Но что на самом деле я знал о Севастьяне? Я мог бы посвятить главу-другую описанию того немногого, что я помнил о его детстве и юности, – но дальше‐то что? Обдумывая план книги, я ясно увидел, что мне придется предпринять фундаментальное исследование для того, чтобы восстановить его жизнь по частям и спаять эти обрывки, полагаясь на свое глубинное знание его характера. Глубинное?
Да, что-что, а это знание у меня имелось, я это чувствовал каждым своим нервом. И чем больше я размышлял об этом, тем лучше понимал, что в распоряжении у меня есть еще один инструмент: когда я представлял себе его поступки, о которых узнал только после его смерти, я знал несомненно, что в таком‐то и таком‐то случае я поступил бы точно так же.
Мне как‐то случилось наблюдать теннисную игру двух братьев, первоклассных игроков; удары их были совершенно различны, и один был куда как сильнее другого; но в том, как они носились по всей площадке, сказывался тот же самый ритм движений, и если бы возможно было его вычертить, то получилось бы два одинаковых рисунка. Дерзну сказать, что у нас с Севастьяном тоже была некая общность ритма, чем, возможно, объясняется загадочное ощущение, что это все уже было однажды, которое овладевает мной, когда я следую за изгибами его жизни. И если, как оно часто случалось, вопросительные знаки его поведения стояли на месте неизвестных величин[25], я часто обнаруживаю их значение в неосознанном повороте той или другой фразы, мною записанной.
Из этого не следует, что у нас с ним было общее богатство ума или те же грани дарования. Вовсе нет. Его гений всегда казался мне чудом, не имевшим никакого отношения к тому, что оба мы пережили в сходных обстоятельствах нашего детства. Пусть я видел и запомнил то же, что видел и помнил он; а все же разница между его изобразительной силой и моей, как между бехштайновским роялем и погремушкой. Я ни за что не дал бы ему прочесть ни одного предложения из этой книги, зная наперед, как бы он поморщился при виде моего жалкого английского языка. А поморщился бы он непременно. Я и представить себе не могу, что бы он сказал, узнав, что, прежде чем взяться за его жизнеописанье, его сводный брат (литературный опыт коего был тогда ограничен одним-двумя случайными переводами на английский по заказу автомобильной фирмы) решил пройти курс для «начинающих авторов», бодренькую рекламу которого нашел в английском журнале. Да, сознаюсь – и даже не жалею о том. Человек, взявшийся за умеренную плату сделать из меня преуспевающего писателя, положил немало трудов, чтобы обучить меня слогу жеманному и изящному, убедительному и отчетливо-ясному, и если я оказался учеником безнадежным (он, впрочем, был слишком благодушен, чтобы такое допустить), то это оттого лишь, что с самого начала я подпал под гипнотическое действие до совершенства великолепного рассказа, который он мне послал как образец того, что его ученики могут сочинять и продавать издателям.
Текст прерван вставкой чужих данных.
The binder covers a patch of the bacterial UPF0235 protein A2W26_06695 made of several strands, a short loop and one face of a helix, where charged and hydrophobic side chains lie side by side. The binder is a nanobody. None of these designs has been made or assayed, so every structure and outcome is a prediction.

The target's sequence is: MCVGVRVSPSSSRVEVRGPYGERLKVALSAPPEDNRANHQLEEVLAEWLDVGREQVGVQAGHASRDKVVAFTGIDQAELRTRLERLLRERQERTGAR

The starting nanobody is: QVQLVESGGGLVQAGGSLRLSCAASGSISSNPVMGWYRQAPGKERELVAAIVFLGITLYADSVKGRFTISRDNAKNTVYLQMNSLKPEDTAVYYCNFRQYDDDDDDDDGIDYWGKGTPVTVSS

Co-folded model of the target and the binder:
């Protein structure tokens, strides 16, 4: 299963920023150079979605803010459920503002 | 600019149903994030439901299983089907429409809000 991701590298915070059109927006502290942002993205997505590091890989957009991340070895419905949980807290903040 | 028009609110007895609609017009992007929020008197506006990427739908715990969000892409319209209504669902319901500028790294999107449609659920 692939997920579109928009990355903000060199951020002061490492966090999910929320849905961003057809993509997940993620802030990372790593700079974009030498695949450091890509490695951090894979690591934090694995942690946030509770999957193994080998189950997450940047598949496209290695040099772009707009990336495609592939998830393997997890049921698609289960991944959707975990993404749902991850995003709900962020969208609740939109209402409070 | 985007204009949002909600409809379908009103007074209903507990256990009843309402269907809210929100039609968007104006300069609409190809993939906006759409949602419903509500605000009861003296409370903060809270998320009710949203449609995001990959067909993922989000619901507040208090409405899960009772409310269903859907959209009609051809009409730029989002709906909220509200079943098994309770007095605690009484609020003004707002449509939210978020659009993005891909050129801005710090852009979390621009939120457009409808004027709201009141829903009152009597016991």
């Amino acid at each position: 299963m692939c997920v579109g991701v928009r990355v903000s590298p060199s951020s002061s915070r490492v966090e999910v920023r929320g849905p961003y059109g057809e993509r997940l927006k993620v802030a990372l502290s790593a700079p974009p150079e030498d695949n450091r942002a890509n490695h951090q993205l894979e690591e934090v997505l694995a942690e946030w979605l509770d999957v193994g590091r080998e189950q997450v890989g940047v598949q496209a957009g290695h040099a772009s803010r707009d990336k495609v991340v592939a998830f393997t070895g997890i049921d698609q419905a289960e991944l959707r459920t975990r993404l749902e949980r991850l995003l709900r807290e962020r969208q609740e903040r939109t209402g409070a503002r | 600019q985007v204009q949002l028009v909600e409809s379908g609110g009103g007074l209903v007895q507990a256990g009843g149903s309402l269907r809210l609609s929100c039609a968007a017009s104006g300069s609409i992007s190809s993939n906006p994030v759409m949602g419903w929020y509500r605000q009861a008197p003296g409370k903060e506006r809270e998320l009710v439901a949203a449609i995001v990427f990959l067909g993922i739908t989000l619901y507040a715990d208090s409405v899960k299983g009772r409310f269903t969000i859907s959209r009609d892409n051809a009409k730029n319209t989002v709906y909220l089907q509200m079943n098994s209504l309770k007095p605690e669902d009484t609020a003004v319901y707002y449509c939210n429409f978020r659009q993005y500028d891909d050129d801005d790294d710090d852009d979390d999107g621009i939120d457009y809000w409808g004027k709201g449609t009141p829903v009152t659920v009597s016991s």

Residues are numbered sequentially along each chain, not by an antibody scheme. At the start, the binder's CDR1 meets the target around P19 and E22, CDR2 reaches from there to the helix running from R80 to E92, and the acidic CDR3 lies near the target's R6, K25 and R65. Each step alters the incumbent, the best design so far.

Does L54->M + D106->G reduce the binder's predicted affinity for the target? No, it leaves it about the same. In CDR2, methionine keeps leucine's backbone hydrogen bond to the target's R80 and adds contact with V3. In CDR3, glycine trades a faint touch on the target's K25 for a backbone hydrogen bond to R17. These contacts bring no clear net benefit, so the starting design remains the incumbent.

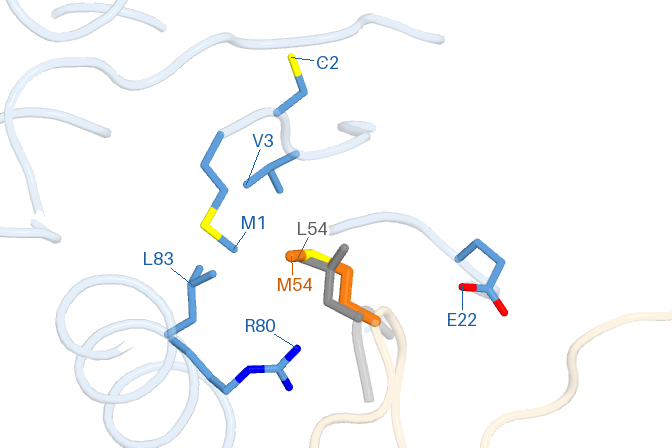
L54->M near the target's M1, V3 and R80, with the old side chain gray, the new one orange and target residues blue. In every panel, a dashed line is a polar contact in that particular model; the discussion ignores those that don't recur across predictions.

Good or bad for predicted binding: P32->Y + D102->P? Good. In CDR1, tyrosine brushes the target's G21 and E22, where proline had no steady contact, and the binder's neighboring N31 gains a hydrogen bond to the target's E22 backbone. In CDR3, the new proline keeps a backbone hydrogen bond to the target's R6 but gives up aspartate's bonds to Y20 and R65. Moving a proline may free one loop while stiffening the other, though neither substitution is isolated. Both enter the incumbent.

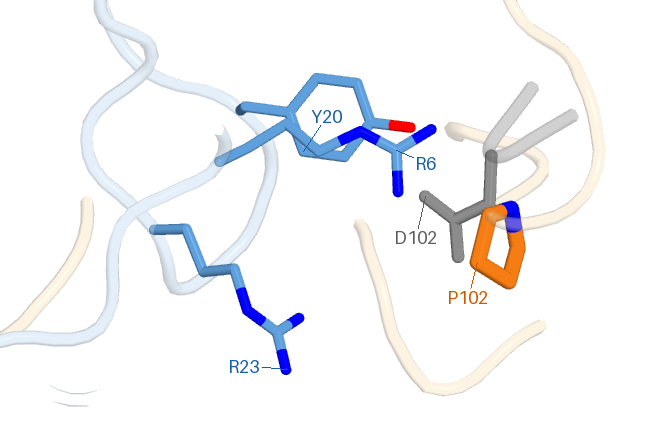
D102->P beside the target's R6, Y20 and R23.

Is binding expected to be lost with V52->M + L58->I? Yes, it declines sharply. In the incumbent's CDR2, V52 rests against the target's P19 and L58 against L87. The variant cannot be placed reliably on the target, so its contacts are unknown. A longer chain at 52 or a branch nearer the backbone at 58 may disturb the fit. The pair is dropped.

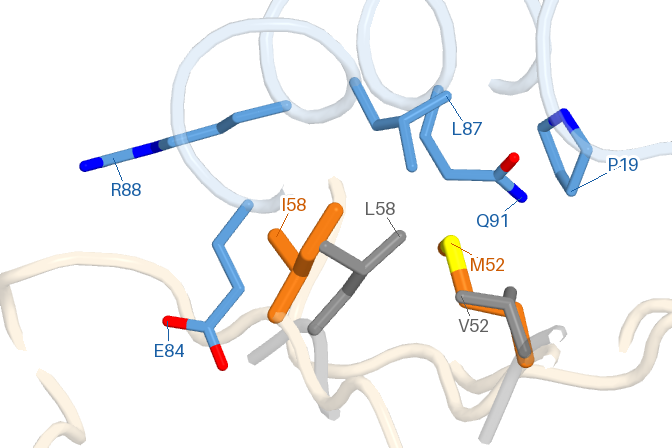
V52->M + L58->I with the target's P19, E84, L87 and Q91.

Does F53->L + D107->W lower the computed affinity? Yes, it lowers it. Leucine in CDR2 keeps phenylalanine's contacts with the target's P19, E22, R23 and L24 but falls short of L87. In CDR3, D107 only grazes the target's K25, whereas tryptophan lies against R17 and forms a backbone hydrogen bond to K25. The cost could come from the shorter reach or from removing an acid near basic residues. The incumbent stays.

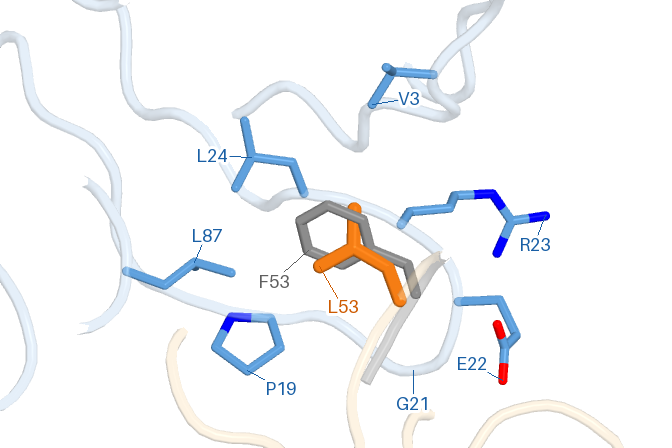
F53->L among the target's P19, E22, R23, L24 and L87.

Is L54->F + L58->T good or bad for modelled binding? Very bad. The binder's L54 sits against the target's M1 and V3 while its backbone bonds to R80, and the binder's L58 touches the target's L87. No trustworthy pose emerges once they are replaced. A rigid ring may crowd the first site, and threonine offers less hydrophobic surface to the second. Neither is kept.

Там имелись, среди прочего, один хитрый китаец с оскалом, смелая девушка с карими глазами и немногословный верзила, у которого белели костяшки пальцев, когда ему кто‐нибудь слишком уж досаждал. Я бы и вовсе не упоминал этого престранного эпизода, но он доказывает, до какой степени я был не готов к исполнению своей задачи и до каких диких крайностей доводила меня неуверенность в себе. Когда же наконец я взялся за перо, я приготовился встретить неизбежность лицом к лицу, – иными словами, я был готов попытаться сделать, что могу.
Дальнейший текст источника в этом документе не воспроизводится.